Did you know that one of the most important songs against slavery was composed by a Westerville resident? This song was based on the Hanby family’s sad encounter with Joseph Selby, a runaway slave, and the story he told of lost love. Benjamin Hanby shared Joseph’s story by composing the famous ballad, Darling Nelly Gray, at the age of 22 while a student at Otterbein University.

In the spring of 1856, Ben travelled with his father, William, to Kentucky. Ben’s sister described what happened during the visit to the state south of Ohio, “When brother Ben left that summer, he was a happy singing boy. When he came back, he was a sober and saddened man. What he had seen had broken his heart.” The sight of slaves being sold at an auction in Kentucky produced the change in Ben.

Watching humans sell other humans, disturbed Ben Hanby and made him remember a man named Joseph Selby, a runaway slave, who died in the Hanby family home in Rushville, Ohio. Ben was nine years old when Joseph arrived in Rushville, fleeing his master and trying to make his way to Canada to live and work. Joseph was very sick when he arrived at the station on the Underground Railroad and realized that he was going to die among strangers. He wanted the Hanby family to know his story and why he ran away.
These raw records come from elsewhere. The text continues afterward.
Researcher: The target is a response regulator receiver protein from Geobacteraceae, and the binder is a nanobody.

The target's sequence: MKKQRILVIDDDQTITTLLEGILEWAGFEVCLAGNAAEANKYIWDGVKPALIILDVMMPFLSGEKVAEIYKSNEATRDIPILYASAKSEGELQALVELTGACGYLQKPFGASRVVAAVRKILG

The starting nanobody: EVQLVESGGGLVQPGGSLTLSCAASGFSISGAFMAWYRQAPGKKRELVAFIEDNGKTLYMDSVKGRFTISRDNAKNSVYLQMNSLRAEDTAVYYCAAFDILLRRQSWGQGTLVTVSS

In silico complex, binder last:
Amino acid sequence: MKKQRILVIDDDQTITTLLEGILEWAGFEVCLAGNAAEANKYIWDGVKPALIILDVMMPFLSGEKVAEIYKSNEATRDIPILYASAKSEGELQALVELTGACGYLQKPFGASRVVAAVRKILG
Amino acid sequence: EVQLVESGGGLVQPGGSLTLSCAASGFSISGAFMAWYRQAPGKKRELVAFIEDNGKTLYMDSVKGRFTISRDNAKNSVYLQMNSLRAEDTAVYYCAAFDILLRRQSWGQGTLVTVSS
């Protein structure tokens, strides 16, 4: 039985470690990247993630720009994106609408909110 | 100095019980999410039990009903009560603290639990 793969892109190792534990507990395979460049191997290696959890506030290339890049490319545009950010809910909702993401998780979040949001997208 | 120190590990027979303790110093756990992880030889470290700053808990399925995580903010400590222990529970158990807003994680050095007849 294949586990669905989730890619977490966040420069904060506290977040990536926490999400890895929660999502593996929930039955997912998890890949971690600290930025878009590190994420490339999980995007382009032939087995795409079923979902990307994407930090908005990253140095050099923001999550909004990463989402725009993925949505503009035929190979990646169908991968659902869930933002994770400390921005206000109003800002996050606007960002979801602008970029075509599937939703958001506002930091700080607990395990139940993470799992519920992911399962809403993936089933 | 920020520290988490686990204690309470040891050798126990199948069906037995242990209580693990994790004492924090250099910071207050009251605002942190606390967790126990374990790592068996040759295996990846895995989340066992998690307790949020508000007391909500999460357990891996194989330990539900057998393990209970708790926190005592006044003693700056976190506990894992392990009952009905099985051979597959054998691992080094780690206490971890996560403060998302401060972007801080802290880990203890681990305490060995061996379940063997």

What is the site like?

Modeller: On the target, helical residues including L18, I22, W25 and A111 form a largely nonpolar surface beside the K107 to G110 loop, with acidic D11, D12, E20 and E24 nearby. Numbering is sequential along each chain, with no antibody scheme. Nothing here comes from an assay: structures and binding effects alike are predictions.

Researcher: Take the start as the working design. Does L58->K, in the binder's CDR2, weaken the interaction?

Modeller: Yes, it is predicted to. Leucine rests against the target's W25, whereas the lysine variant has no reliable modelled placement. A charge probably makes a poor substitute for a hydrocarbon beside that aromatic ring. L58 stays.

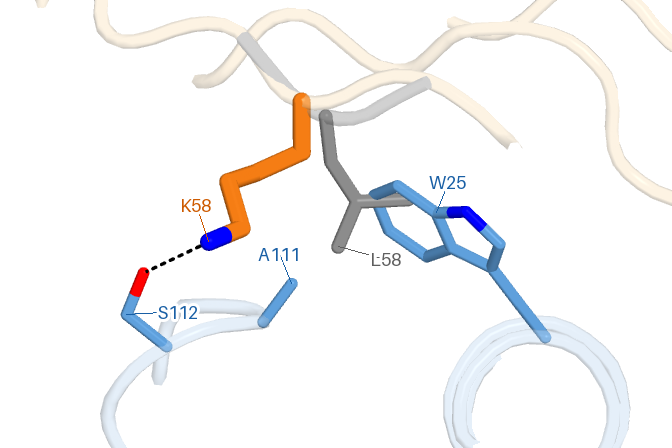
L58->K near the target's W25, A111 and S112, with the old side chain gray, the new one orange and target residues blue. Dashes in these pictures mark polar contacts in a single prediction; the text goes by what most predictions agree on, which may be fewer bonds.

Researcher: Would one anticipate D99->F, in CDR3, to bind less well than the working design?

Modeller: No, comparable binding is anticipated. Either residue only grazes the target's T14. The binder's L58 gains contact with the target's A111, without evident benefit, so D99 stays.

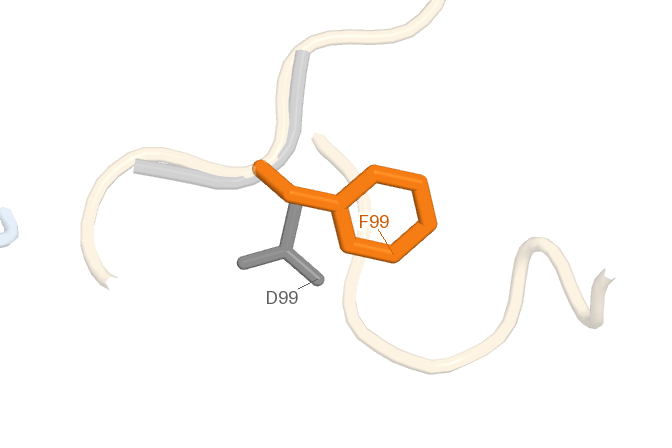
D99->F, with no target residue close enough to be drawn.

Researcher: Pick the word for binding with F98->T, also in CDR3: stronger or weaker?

Joseph Selby was in love with a young woman named Nelly Gray. Nelly Gray was a slave like Joseph and like him had no control over her life. Her master sold her to a home far away from where Nelly and Joseph grew up as young slaves. Joseph missed her and determined that he wanted them to be married and live together. The only way he could accomplish that was to run away into Ohio and hide with welcoming people who would help him make his journey to Canada. Upon arrival there he could be free, get a job, earn his own money, and purchase the freedom of his beloved Nelly.

But that did not happen. Because of his illness, Joseph could not finish his journey on the Underground Railroad and died in Rushville. The experience of seeing the slaves auctioned and families separated made Ben remember Joseph and his lost love.

The story of the sad separated couple was made famous in Ben’s song. Darling Nelly Gray made people think about how slavery cruelly separated people from family and friends. The song was very popular and was sung across the country and even in England and Scotland. The company that printed it and sold the copies only gave Benjamin Hanby twelve copies of his song and when he sued them he received only $50. for this very important piece of music.

Ben not only wrote music, he also assisted his father in hiding and transporting slaves as part of the Underground Railroad.